[Stored items]

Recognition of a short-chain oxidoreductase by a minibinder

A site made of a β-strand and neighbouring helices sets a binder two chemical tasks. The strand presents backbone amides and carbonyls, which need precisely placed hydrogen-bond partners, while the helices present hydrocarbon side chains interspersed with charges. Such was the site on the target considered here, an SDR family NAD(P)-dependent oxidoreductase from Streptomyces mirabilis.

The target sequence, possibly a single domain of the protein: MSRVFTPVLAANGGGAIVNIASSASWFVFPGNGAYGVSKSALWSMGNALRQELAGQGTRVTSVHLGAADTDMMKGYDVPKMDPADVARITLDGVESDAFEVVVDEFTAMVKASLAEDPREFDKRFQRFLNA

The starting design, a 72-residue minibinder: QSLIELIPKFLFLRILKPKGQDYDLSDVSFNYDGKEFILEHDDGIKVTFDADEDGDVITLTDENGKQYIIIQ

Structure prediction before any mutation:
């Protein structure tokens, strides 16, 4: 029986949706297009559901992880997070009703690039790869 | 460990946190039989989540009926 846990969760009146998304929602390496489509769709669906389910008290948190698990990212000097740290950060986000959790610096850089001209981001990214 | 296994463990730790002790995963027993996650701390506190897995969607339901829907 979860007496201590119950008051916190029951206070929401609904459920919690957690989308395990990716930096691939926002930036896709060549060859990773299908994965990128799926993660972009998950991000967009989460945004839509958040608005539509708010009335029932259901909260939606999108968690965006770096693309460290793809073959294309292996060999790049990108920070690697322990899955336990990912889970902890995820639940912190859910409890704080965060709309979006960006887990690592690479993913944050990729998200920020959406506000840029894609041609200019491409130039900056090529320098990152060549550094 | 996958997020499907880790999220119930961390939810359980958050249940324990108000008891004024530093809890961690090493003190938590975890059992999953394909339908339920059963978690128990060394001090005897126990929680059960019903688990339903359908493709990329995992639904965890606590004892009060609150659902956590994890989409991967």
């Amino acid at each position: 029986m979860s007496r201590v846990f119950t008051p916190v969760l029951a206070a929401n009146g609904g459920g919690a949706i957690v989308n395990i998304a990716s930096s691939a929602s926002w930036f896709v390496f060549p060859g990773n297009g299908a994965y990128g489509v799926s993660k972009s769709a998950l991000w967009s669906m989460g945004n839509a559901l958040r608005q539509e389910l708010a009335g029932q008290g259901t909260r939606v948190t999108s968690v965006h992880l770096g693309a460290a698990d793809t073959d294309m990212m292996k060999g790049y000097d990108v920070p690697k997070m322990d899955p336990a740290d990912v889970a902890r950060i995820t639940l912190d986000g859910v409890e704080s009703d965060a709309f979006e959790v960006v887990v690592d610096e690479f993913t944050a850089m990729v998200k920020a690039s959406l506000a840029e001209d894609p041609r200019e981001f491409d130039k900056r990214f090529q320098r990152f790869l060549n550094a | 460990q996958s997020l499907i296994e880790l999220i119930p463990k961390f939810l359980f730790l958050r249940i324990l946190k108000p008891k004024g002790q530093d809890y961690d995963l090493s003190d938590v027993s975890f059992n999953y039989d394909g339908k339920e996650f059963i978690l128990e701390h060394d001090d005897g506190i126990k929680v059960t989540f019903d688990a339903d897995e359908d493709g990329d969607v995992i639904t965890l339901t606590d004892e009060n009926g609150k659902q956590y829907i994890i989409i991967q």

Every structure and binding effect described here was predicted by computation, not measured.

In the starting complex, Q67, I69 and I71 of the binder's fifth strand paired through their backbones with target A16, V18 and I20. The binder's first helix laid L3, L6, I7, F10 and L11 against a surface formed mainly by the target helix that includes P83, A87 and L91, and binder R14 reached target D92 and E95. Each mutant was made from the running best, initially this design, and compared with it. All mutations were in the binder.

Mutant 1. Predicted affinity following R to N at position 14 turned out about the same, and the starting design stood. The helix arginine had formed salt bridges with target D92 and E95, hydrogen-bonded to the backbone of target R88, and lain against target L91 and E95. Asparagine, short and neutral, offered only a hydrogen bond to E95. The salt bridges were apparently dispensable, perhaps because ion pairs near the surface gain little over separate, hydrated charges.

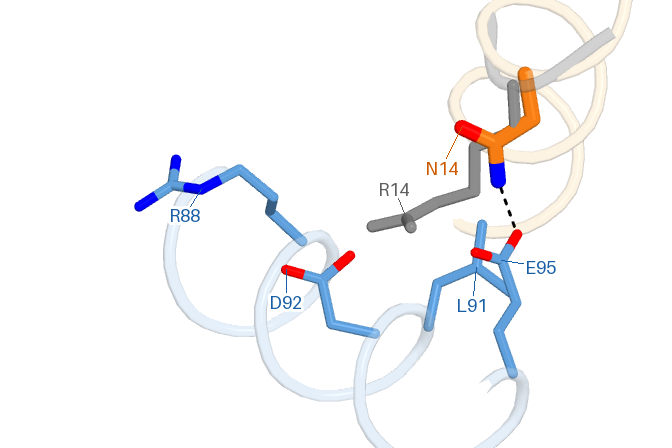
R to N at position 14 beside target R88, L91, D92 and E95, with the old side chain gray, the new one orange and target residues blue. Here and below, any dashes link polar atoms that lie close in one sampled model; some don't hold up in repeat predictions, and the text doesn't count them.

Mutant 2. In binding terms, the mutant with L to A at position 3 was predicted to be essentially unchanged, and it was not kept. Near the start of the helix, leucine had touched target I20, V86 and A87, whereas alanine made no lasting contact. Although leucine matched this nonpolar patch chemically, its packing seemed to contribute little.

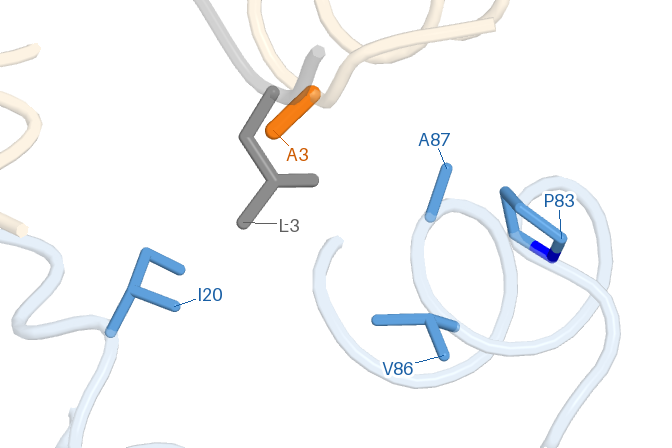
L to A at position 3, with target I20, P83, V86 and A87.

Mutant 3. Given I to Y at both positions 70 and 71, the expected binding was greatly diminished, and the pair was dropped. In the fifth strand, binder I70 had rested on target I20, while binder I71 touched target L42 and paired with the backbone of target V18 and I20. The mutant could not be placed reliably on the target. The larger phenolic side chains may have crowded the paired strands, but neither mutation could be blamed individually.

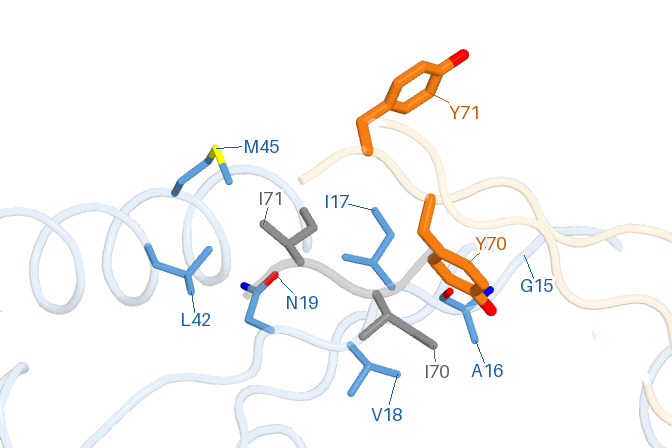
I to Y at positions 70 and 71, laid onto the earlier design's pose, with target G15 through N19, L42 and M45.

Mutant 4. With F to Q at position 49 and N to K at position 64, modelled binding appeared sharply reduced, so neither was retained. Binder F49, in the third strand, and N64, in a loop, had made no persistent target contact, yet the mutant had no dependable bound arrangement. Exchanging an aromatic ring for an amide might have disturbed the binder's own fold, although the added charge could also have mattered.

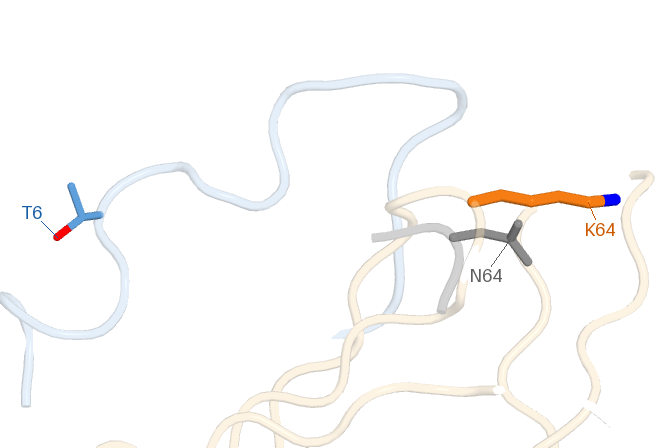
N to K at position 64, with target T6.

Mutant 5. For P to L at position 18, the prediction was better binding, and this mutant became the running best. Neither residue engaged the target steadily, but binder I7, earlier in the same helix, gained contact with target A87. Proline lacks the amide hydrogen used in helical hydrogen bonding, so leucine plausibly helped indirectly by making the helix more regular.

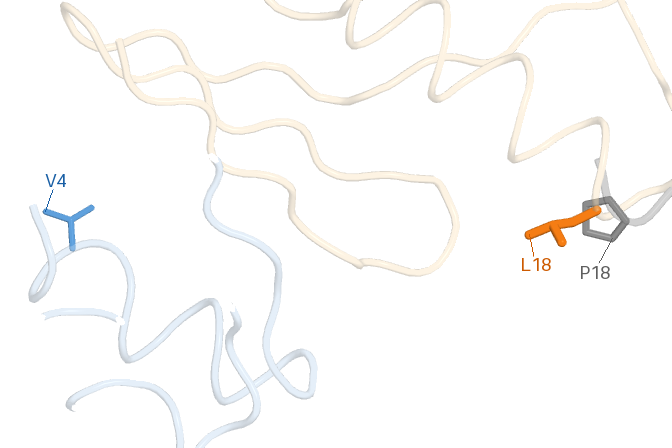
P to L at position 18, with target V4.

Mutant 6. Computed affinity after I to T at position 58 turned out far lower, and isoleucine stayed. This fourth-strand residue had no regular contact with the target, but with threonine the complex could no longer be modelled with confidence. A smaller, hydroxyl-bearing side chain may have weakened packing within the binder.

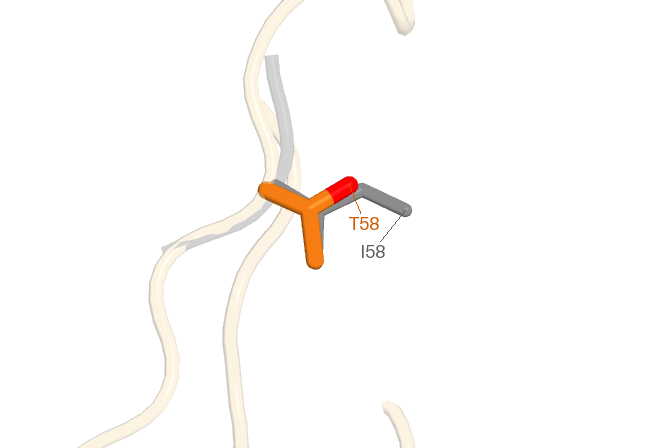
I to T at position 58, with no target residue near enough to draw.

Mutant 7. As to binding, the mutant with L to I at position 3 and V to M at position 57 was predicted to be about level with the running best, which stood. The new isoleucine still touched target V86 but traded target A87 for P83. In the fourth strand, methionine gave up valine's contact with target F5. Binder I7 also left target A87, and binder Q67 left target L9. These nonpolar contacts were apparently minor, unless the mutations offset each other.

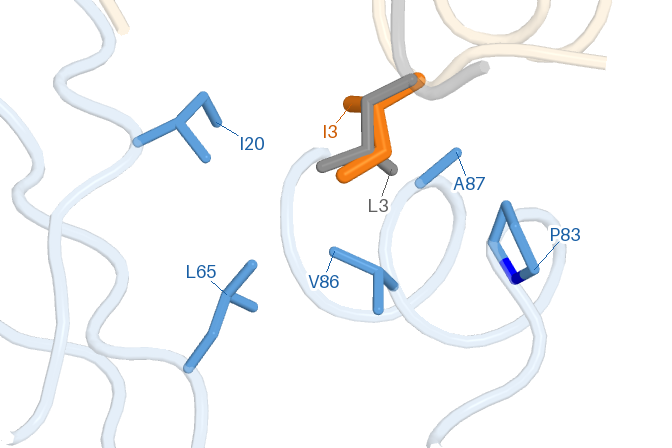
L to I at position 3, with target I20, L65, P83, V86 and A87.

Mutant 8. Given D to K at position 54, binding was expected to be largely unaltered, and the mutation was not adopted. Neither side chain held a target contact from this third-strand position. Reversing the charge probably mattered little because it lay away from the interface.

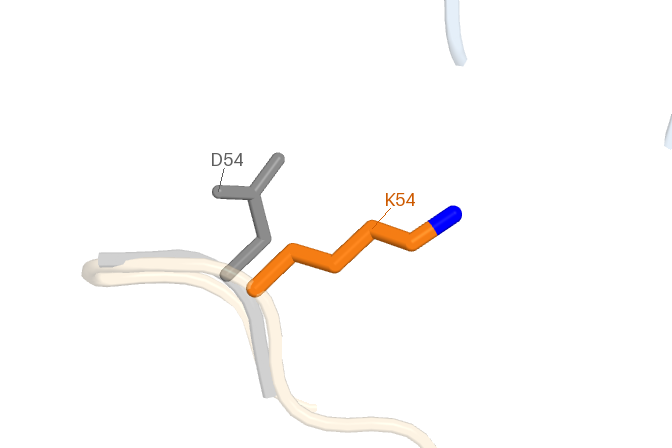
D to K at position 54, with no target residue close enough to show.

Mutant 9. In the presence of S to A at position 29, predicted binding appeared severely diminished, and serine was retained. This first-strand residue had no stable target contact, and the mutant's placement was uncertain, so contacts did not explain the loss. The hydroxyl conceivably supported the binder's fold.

■ **WHAT YOU HAVE TO DO**
Each line of the data above should be reproduced without alteration, and no picture should appear in the copy.

■ **ANSWER AREA**
Recognition of a short-chain oxidoreductase by a minibinder

A site made of a β-strand and neighbouring helices sets a binder two chemical tasks. The strand presents backbone amides and carbonyls, which need precisely placed hydrogen-bond partners, while the helices present hydrocarbon side chains interspersed with charges. Such was the site on the target considered here, an SDR family NAD(P)-dependent oxidoreductase from Streptomyces mirabilis.

The target sequence, possibly a single domain of the protein: MSRVFTPVLAANGGGAIVNIASSASWFVFPGNGAYGVSKSALWSMGNALRQELAGQGTRVTSVHLGAADTDMMKGYDVPKMDPADVARITLDGVESDAFEVVVDEFTAMVKASLAEDPREFDKRFQRFLNA

The starting design, a 72-residue minibinder: QSLIELIPKFLFLRILKPKGQDYDLSDVSFNYDGKEFILEHDDGIKVTFDADEDGDVITLTDENGKQYIIIQ

Structure prediction before any mutation:
């Protein structure tokens, strides 16, 4: 029986949706297009559901992880997070009703690039790869 | 460990946190039989989540009926 846990969760009146998304929602390496489509769709669906389910008290948190698990990212000097740290950060986000959790610096850089001209981001990214 | 296994463990730790002790995963027993996650701390506190897995969607339901829907 979860007496201590119950008051916190029951206070929401609904459920919690957690989308395990990716930096691939926002930036896709060549060859990773299908994965990128799926993660972009998950991000967009989460945004839509958040608005539509708010009335029932259901909260939606999108968690965006770096693309460290793809073959294309292996060999790049990108920070690697322990899955336990990912889970902890995820639940912190859910409890704080965060709309979006960006887990690592690479993913944050990729998200920020959406506000840029894609041609200019491409130039900056090529320098990152060549550094 | 996958997020499907880790999220119930961390939810359980958050249940324990108000008891004024530093809890961690090493003190938590975890059992999953394909339908339920059963978690128990060394001090005897126990929680059960019903688990339903359908493709990329995992639904965890606590004892009060609150659902956590994890989409991967």
């Amino acid at each position: 029986m979860s007496r201590v846990f119950t008051p916190v969760l029951a206070a929401n009146g609904g459920g919690a949706i957690v989308n395990i998304a990716s930096s691939a929602s926002w930036f896709v390496f060549p060859g990773n297009g299908a994965y990128g489509v799926s993660k972009s769709a998950l991000w967009s669906m989460g945004n839509a559901l958040r608005q539509e389910l708010a009335g029932q008290g259901t909260r939606v948190t999108s968690v965006h992880l770096g693309a460290a698990d793809t073959d294309m990212m292996k060999g790049y000097d990108v920070p690697k997070m322990d899955p336990a740290d990912v889970a902890r950060i995820t639940l912190d986000g859910v409890e704080s009703d965060a709309f979006e959790v960006v887990v690592d610096e690479f993913t944050a850089m990729v998200k920020a690039s959406l506000a840029e001209d894609p041609r200019e981001f491409d130039k900056r990214f090529q320098r990152f790869l060549n550094a | 460990q996958s997020l499907i296994e880790l999220i119930p463990k961390f939810l359980f730790l958050r249940i324990l946190k108000p008891k004024g002790q530093d809890y961690d995963l090493s003190d938590v027993s975890f059992n999953y039989d394909g339908k339920e996650f059963i978690l128990e701390h060394d001090d005897g506190i126990k929680v059960t989540f019903d688990a339903d897995e359908d493709g990329d969607v995992i639904t965890l339901t606590d004892e009060n009926g609150k659902q956590y829907i994890i989409i991967q």

Every structure and binding effect described here was predicted by computation, not measured.

In the starting complex, Q67, I69 and I71 of the binder's fifth strand paired through their backbones with target A16, V18 and I20. The binder's first helix laid L3, L6, I7, F10 and L11 against a surface formed mainly by the target helix that includes P83, A87 and L91, and binder R14 reached target D92 and E95. Each mutant was made from the running best, initially this design, and compared with it. All mutations were in the binder.

Mutant 1. Predicted affinity following R to N at position 14 turned out about the same, and the starting design stood. The helix arginine had formed salt bridges with target D92 and E95, hydrogen-bonded to the backbone of target R88, and lain against target L91 and E95. Asparagine, short and neutral, offered only a hydrogen bond to E95. The salt bridges were apparently dispensable, perhaps because ion pairs near the surface gain little over separate, hydrated charges.

R to N at position 14 beside target R88, L91, D92 and E95, with the old side chain gray, the new one orange and target residues blue. Here and below, any dashes link polar atoms that lie close in one sampled model; some don't hold up in repeat predictions, and the text doesn't count them.

Mutant 2. In binding terms, the mutant with L to A at position 3 was predicted to be essentially unchanged, and it was not kept. Near the start of the helix, leucine had touched target I20, V86 and A87, whereas alanine made no lasting contact. Although leucine matched this nonpolar patch chemically, its packing seemed to contribute little.

L to A at position 3, with target I20, P83, V86 and A87.

Mutant 3. Given I to Y at both positions 70 and 71, the expected binding was greatly diminished, and the pair was dropped. In the fifth strand, binder I70 had rested on target I20, while binder I71 touched target L42 and paired with the backbone of target V18 and I20. The mutant could not be placed reliably on the target. The larger phenolic side chains may have crowded the paired strands, but neither mutation could be blamed individually.

I to Y at positions 70 and 71, laid onto the earlier design's pose, with target G15 through N19, L42 and M45.

Mutant 4. With F to Q at position 49 and N to K at position 64, modelled binding appeared sharply reduced, so neither was retained. Binder F49, in the third strand, and N64, in a loop, had made no persistent target contact, yet the mutant had no dependable bound arrangement. Exchanging an aromatic ring for an amide might have disturbed the binder's own fold, although the added charge could also have mattered.

N to K at position 64, with target T6.

Mutant 5. For P to L at position 18, the prediction was better binding, and this mutant became the running best. Neither residue engaged the target steadily, but binder I7, earlier in the same helix, gained contact with target A87. Proline lacks the amide hydrogen used in helical hydrogen bonding, so leucine plausibly helped indirectly by making the helix more regular.

P to L at position 18, with target V4.

Mutant 6. Computed affinity after I to T at position 58 turned out far lower, and isoleucine stayed. This fourth-strand residue had no regular contact with the target, but with threonine the complex could no longer be modelled with confidence. A smaller, hydroxyl-bearing side chain may have weakened packing within the binder.

I to T at position 58, with no target residue near enough to draw.

Mutant 7. As to binding, the mutant with L to I at position 3 and V to M at position 57 was predicted to be about level with the running best, which stood. The new isoleucine still touched target V86 but traded target A87 for P83. In the fourth strand, methionine gave up valine's contact with target F5. Binder I7 also left target A87, and binder Q67 left target L9. These nonpolar contacts were apparently minor, unless the mutations offset each other.

L to I at position 3, with target I20, L65, P83, V86 and A87.

Mutant 8. Given D to K at position 54, binding was expected to be largely unaltered, and the mutation was not adopted. Neither side chain held a target contact from this third-strand position. Reversing the charge probably mattered little because it lay away from the interface.

D to K at position 54, with no target residue close enough to show.

Mutant 9. In the presence of S to A at position 29, predicted binding appeared severely diminished, and serine was retained. This first-strand residue had no stable target contact, and the mutant's placement was uncertain, so contacts did not explain the loss. The hydroxyl conceivably supported the binder's fold.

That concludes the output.